The Bernoulli equation is energy conservation for a flowing fluid. Along a streamline the sum of pressure energy, kinetic energy, and potential energy stays constant, which is why a fluid speeds up where pressure drops.

P + ½ρv² + ρgh = constant

Variables

P Static pressure Pa
ρ Fluid density kg/m³
v Flow velocity m/s
g Gravity 9.81 m/s²
h Elevation m

Rearranged

Between two points: P₁ + ½ρv₁² + ρgh₁ = P₂ + ½ρv₂² + ρgh₂

Worked example

Water (ρ = 1000) speeds up from 2 m/s to 6 m/s along a level pipe.

The pressure drop is ½ × 1000 × (6² − 2²) = ½ × 1000 × 32.

Result: the pressure falls by 16,000 Pa as the flow accelerates.

Each term is an energy per unit volume: pressure, motion, and height. As one rises another must fall, so a constriction that speeds the flow lowers its pressure.
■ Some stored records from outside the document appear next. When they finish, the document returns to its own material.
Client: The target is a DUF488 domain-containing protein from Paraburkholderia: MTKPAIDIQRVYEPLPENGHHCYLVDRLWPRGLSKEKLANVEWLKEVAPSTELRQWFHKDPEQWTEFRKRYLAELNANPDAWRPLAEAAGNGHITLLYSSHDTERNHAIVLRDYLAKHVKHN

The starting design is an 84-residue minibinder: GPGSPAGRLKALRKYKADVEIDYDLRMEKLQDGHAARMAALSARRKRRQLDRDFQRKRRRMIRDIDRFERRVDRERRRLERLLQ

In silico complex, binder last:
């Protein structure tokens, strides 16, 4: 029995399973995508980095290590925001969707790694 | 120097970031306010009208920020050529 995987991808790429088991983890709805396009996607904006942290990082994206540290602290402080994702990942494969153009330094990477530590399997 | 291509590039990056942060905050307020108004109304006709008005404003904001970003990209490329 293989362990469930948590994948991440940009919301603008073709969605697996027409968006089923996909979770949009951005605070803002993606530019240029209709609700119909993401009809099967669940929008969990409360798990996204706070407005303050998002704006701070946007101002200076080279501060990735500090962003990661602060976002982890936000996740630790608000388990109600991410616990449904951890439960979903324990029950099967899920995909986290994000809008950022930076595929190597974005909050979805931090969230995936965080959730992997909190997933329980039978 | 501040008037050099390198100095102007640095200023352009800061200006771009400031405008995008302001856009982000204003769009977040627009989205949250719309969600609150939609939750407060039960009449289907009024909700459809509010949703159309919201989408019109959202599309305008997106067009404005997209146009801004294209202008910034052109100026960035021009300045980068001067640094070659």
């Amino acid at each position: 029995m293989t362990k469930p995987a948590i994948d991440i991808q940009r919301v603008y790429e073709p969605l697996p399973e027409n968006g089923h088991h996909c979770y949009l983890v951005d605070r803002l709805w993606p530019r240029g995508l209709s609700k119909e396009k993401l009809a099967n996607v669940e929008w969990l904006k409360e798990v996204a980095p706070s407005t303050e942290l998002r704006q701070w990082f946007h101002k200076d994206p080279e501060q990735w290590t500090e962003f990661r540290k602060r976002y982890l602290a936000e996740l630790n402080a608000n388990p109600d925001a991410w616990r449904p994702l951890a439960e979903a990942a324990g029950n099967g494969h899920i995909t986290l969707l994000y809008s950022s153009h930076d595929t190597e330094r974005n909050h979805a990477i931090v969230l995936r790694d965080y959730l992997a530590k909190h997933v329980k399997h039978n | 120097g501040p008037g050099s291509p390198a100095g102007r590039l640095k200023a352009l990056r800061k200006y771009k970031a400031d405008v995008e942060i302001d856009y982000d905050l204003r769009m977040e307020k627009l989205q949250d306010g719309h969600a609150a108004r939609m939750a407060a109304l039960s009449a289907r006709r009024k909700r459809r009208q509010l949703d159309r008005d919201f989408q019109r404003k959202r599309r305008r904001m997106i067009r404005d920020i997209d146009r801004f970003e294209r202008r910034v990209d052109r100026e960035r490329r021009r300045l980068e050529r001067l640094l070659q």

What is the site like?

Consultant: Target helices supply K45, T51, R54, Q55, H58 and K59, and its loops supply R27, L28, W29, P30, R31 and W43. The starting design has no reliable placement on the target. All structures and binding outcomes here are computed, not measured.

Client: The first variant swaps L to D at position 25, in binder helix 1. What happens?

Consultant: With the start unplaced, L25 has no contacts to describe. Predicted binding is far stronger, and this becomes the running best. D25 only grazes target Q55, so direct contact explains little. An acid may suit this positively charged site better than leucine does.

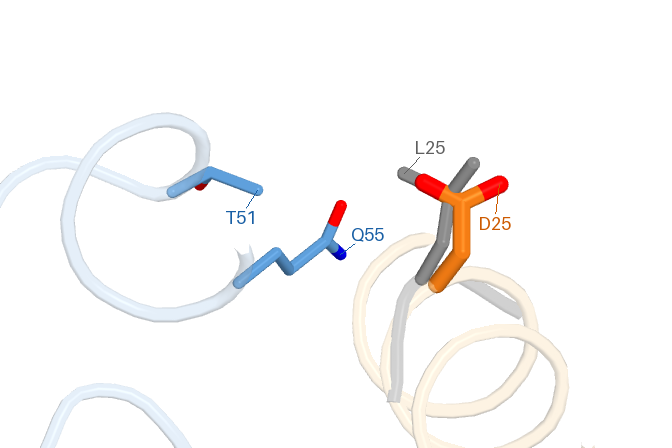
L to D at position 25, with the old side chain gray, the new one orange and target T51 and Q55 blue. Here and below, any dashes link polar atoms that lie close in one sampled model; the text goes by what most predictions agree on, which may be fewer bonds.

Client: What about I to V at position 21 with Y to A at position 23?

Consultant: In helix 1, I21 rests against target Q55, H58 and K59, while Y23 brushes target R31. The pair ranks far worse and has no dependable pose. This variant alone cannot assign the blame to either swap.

The ideal form assumes no friction; real pipes lose energy, handled separately as pressure drop.

Following the flow downstream?

See the Flow Rate Formula and the Pressure Drop Formula.

Energy conservation in flow

Bernoulli is the fluid version of conservation of energy. The three terms, pressure, kinetic, and potential, can trade among themselves but their sum is fixed along a streamline. Raise the fluid and pressure or speed must give way; speed it up and pressure drops. It holds for steady, incompressible, frictionless flow.

The venturi effect

Squeeze flow through a narrower section and continuity forces it to speed up; Bernoulli then says its pressure must fall. This venturi effect explains carburetors, atomizers, and the lift on a wing, and it is the basis of venturi and orifice flow meters, which read flow rate from the pressure difference across a constriction.

FAQ

What is the Bernoulli equation?

It states that pressure plus half rho v squared plus rho g h is constant along a streamline, expressing energy conservation for an ideal flowing fluid.
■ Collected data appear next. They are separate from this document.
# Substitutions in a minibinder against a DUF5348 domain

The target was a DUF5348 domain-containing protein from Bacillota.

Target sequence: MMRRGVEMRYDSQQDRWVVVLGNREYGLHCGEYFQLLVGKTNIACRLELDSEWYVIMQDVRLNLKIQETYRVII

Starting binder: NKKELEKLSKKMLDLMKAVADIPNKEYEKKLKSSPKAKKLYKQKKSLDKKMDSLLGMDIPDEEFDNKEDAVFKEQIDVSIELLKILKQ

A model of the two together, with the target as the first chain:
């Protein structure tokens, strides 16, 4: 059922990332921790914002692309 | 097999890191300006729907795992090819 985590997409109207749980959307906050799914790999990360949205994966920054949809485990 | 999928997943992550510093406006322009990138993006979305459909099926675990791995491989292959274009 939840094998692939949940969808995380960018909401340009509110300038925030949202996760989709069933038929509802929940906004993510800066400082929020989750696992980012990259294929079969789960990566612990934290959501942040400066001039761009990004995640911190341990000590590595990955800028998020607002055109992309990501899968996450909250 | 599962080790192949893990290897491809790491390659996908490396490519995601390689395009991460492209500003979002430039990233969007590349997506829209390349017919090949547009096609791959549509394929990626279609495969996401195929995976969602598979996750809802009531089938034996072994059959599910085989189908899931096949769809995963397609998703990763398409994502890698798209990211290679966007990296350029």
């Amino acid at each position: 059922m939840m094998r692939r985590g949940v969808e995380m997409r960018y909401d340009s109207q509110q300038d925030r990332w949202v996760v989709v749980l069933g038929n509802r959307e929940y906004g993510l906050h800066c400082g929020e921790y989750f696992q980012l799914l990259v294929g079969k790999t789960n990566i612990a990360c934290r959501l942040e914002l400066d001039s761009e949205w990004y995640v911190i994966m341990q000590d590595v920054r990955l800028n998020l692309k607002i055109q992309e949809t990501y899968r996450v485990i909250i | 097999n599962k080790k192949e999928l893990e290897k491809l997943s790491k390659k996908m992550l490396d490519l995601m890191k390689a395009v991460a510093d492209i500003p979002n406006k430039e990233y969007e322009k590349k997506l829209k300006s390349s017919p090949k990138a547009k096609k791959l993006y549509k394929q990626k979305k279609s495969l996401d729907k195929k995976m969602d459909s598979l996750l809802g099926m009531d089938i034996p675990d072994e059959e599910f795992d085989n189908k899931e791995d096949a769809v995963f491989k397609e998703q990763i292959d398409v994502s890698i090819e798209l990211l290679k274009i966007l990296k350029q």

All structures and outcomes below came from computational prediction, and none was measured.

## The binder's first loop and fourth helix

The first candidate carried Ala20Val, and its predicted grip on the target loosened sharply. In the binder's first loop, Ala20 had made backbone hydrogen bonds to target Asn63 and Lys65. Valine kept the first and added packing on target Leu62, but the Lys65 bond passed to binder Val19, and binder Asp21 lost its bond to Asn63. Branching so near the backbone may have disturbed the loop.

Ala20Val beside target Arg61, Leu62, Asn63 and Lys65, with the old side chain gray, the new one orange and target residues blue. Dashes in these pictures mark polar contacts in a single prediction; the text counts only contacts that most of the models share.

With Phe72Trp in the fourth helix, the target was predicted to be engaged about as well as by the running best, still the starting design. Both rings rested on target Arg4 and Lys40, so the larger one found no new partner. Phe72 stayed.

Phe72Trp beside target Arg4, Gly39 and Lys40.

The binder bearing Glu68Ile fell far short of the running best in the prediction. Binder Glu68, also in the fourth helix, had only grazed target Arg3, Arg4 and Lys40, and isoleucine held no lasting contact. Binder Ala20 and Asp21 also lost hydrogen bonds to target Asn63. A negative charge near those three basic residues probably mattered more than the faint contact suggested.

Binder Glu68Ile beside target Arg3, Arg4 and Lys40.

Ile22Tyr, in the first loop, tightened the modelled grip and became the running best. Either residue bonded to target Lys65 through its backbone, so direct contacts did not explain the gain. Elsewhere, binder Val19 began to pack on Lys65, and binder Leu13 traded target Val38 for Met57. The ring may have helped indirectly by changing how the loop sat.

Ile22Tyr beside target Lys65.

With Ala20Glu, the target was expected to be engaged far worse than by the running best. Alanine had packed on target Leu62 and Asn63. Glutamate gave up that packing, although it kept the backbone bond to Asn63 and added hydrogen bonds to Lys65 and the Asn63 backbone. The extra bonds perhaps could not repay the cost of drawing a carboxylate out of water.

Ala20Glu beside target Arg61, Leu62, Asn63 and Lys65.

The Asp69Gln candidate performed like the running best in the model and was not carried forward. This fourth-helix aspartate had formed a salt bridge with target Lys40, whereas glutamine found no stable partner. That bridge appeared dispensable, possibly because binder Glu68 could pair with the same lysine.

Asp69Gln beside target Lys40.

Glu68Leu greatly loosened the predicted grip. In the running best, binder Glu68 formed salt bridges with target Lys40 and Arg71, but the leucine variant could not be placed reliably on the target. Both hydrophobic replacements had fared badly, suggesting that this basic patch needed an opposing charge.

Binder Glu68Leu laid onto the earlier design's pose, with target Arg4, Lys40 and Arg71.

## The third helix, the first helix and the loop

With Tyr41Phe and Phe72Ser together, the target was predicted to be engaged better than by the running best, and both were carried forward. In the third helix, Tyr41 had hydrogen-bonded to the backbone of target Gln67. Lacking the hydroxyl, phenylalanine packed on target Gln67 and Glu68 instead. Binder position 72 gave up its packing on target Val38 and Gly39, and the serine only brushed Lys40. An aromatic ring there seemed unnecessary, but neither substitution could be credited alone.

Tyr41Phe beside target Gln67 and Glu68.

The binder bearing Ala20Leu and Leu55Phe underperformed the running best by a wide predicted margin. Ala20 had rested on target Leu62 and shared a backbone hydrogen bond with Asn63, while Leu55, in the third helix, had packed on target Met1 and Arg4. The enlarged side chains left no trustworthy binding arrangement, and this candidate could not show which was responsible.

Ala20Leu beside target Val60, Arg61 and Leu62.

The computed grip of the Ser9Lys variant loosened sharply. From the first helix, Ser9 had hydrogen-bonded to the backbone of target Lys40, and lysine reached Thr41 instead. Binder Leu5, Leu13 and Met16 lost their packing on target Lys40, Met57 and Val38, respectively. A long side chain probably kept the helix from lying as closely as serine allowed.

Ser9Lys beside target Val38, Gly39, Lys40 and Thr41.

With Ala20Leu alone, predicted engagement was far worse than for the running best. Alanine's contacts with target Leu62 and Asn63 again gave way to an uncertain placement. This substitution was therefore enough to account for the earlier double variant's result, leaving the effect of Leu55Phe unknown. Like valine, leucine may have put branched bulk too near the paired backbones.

Why does pressure drop when fluid speeds up?

Because the total energy is fixed. If the kinetic term rises as the fluid accelerates, the pressure term must fall to keep the sum constant.

Does Bernoulli account for friction?

No. The basic equation assumes frictionless flow. Real pipe losses are added separately as a pressure drop or head loss term.